A pejotização se tornou uma epidemia silenciosa nos hospitais, transformando profissionais essenciais em prestadores desprotegidos e fragilizando o próprio sistema de saúde.
Nos últimos anos, o setor da saúde passou a conviver com uma prática que ameaça não apenas os direitos trabalhistas, mas também a própria qualidade do atendimento médico: a pejotização.
Sob o argumento de “modernizar” as relações de trabalho, hospitais públicos e privados têm contratado médicos, enfermeiros e outros profissionais como pessoas jurídicas, evitando encargos e obrigações previstas na Consolidação das Leis do Trabalho (CLT).
Na aparência, trata-se de uma relação entre empresas. Mas, na realidade, esses profissionais continuam submetidos a rotinas fixas, plantões obrigatórios, ordens hierárquicas e pagamento regular por horas trabalhadas — características típicas do vínculo de emprego formal.
“Quando o trabalhador aceita ser contratado por essa via, ele é induzido a abrir mão de direitos irrenunciáveis, como décimo terceiro salário, férias acrescidas do 1/3 constitucional, FGTS e seguro-desemprego”, destacou um representante do Ministério Público do Trabalho (MPT).

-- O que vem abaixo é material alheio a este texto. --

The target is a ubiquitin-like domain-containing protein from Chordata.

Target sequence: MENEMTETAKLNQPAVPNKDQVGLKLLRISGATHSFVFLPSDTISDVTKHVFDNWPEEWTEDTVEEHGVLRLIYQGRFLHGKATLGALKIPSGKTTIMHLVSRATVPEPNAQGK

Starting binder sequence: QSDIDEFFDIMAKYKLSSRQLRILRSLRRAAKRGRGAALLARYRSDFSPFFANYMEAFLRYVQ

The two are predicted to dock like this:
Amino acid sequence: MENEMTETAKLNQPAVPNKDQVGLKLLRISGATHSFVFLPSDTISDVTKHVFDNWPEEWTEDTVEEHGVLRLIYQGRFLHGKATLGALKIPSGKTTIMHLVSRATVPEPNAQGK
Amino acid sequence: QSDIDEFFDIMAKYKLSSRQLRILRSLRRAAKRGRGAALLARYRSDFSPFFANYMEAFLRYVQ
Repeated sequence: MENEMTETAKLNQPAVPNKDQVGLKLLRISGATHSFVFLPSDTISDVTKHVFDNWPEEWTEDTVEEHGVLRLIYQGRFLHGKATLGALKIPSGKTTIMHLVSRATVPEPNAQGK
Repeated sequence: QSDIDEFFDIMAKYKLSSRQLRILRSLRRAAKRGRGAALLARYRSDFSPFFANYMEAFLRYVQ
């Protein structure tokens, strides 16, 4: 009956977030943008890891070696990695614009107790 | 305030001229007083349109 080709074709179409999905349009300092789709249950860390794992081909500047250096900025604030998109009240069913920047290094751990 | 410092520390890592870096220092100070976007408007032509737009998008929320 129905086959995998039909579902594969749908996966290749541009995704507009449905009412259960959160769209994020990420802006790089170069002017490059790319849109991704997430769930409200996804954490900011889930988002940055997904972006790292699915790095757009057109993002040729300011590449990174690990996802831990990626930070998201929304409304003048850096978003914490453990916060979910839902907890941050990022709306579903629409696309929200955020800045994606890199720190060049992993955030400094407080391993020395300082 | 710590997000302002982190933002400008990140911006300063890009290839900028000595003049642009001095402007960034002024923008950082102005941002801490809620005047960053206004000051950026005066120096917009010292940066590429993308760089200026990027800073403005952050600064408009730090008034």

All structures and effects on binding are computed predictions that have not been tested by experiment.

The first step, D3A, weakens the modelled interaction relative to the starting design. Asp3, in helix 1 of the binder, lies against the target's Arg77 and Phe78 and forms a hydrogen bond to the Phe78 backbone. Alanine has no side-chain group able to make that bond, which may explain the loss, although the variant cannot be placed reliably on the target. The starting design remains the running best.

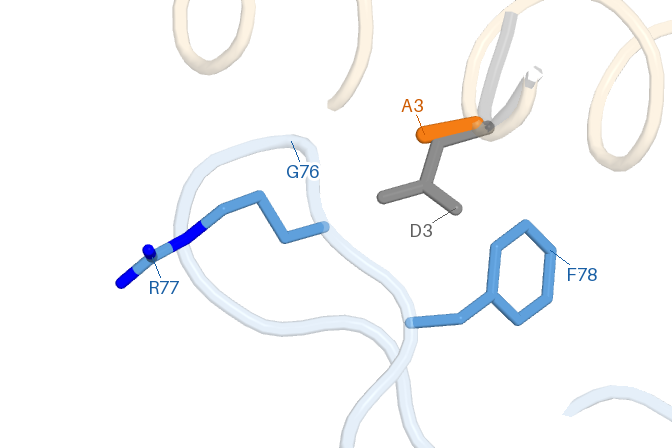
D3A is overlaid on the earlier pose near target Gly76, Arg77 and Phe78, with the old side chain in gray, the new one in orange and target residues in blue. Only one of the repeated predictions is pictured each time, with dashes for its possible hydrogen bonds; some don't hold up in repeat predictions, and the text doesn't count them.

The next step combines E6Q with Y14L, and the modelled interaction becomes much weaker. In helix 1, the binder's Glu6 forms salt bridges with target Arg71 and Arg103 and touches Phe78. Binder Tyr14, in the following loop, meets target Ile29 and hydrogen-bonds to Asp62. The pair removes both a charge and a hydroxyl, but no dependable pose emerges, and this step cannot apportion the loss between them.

A pejotização no setor da saúde cria uma distorção perigosa: quem dedica a vida a cuidar dos outros passa a trabalhar sem as garantias mínimas para cuidar de si mesmo.
Essa lógica, além de injusta, contribui para o adoecimento físico e emocional de profissionais que já vivem sob alta pressão. Sem férias remuneradas, sem estabilidade e sem segurança previdenciária, muitos enfrentam jornadas extenuantes e um cotidiano de insegurança.

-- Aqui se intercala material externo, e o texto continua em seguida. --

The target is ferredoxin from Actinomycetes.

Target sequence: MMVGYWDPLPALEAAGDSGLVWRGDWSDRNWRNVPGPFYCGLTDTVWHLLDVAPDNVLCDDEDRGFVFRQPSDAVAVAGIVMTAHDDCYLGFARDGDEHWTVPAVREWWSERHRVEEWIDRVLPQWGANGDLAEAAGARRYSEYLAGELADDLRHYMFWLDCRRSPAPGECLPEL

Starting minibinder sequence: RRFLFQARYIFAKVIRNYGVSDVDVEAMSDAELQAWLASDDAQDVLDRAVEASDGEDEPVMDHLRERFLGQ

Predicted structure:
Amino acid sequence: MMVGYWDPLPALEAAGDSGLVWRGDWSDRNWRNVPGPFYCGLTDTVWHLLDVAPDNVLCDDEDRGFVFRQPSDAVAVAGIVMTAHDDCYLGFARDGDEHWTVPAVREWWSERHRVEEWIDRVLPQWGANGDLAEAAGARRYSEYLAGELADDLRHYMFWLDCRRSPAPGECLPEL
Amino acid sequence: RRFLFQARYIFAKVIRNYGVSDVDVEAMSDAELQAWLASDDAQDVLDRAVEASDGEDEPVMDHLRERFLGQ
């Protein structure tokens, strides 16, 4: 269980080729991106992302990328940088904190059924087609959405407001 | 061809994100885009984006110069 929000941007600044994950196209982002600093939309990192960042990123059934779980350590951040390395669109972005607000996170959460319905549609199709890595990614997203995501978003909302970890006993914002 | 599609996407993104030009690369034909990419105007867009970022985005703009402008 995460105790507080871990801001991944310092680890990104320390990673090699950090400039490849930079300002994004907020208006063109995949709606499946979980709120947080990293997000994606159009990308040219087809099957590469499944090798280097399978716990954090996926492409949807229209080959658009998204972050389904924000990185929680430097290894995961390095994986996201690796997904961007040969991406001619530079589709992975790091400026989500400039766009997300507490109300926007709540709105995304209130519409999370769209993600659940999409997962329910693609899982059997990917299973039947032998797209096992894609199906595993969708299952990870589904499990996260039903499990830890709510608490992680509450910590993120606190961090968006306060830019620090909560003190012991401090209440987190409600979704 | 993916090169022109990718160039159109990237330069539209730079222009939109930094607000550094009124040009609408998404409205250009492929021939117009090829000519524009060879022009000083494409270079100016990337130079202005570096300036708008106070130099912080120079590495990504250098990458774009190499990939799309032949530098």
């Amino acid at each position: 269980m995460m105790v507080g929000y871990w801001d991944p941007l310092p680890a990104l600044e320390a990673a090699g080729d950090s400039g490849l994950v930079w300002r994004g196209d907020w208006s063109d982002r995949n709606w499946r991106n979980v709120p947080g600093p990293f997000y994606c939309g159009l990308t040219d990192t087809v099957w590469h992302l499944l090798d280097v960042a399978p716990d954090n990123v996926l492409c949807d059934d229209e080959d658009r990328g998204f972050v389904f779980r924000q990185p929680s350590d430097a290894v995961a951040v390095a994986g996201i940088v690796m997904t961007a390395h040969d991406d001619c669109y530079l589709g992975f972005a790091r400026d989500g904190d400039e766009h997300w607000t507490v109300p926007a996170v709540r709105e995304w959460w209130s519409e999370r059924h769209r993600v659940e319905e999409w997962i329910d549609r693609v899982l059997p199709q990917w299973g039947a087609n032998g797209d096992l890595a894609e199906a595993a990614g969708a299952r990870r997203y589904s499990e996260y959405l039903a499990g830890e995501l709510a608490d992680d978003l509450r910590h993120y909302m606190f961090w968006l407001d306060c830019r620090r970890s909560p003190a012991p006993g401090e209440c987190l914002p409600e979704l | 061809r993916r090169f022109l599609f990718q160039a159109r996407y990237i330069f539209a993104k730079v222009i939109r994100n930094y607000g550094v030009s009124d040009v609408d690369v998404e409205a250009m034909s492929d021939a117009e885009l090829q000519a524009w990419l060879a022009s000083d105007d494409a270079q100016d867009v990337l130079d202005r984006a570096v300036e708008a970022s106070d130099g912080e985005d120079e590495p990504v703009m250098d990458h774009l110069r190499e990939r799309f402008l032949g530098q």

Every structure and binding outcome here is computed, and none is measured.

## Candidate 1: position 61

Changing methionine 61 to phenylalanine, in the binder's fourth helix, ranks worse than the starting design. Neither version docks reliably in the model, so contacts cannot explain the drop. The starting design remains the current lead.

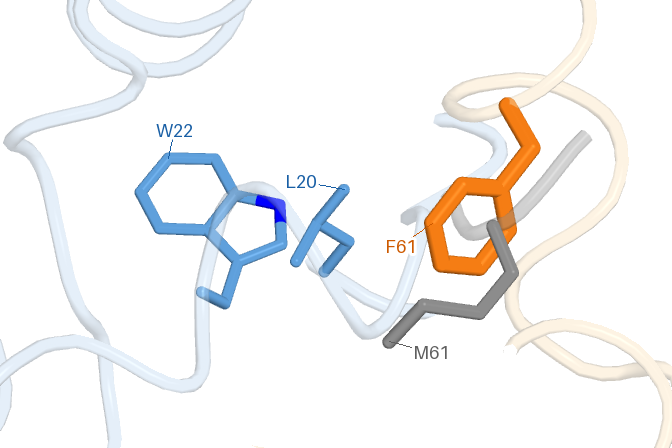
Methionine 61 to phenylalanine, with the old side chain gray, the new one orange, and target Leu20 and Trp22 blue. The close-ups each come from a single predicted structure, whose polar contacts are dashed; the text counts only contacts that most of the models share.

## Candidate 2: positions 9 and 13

A pejotização viola dispositivos expressos da Consolidação das Leis do Trabalho (CLT) e princípios constitucionais de proteção ao trabalhador.
O artigo 3º da CLT define como empregado “toda pessoa física que presta serviços de natureza não eventual, sob dependência e mediante salário”, o que se aplica claramente aos profissionais de saúde quando há subordinação e habitualidade.
O artigo 9º da CLT declara nulos os atos que visem fraudar ou impedir a aplicação da legislação trabalhista — exatamente o que ocorre quando hospitais disfarçam relações de emprego sob contratos empresariais.
Já a Constituição Federal, no artigo 7º, estabelece direitos sociais mínimos e irrenunciáveis, como férias, 13º salário, FGTS e licença remunerada.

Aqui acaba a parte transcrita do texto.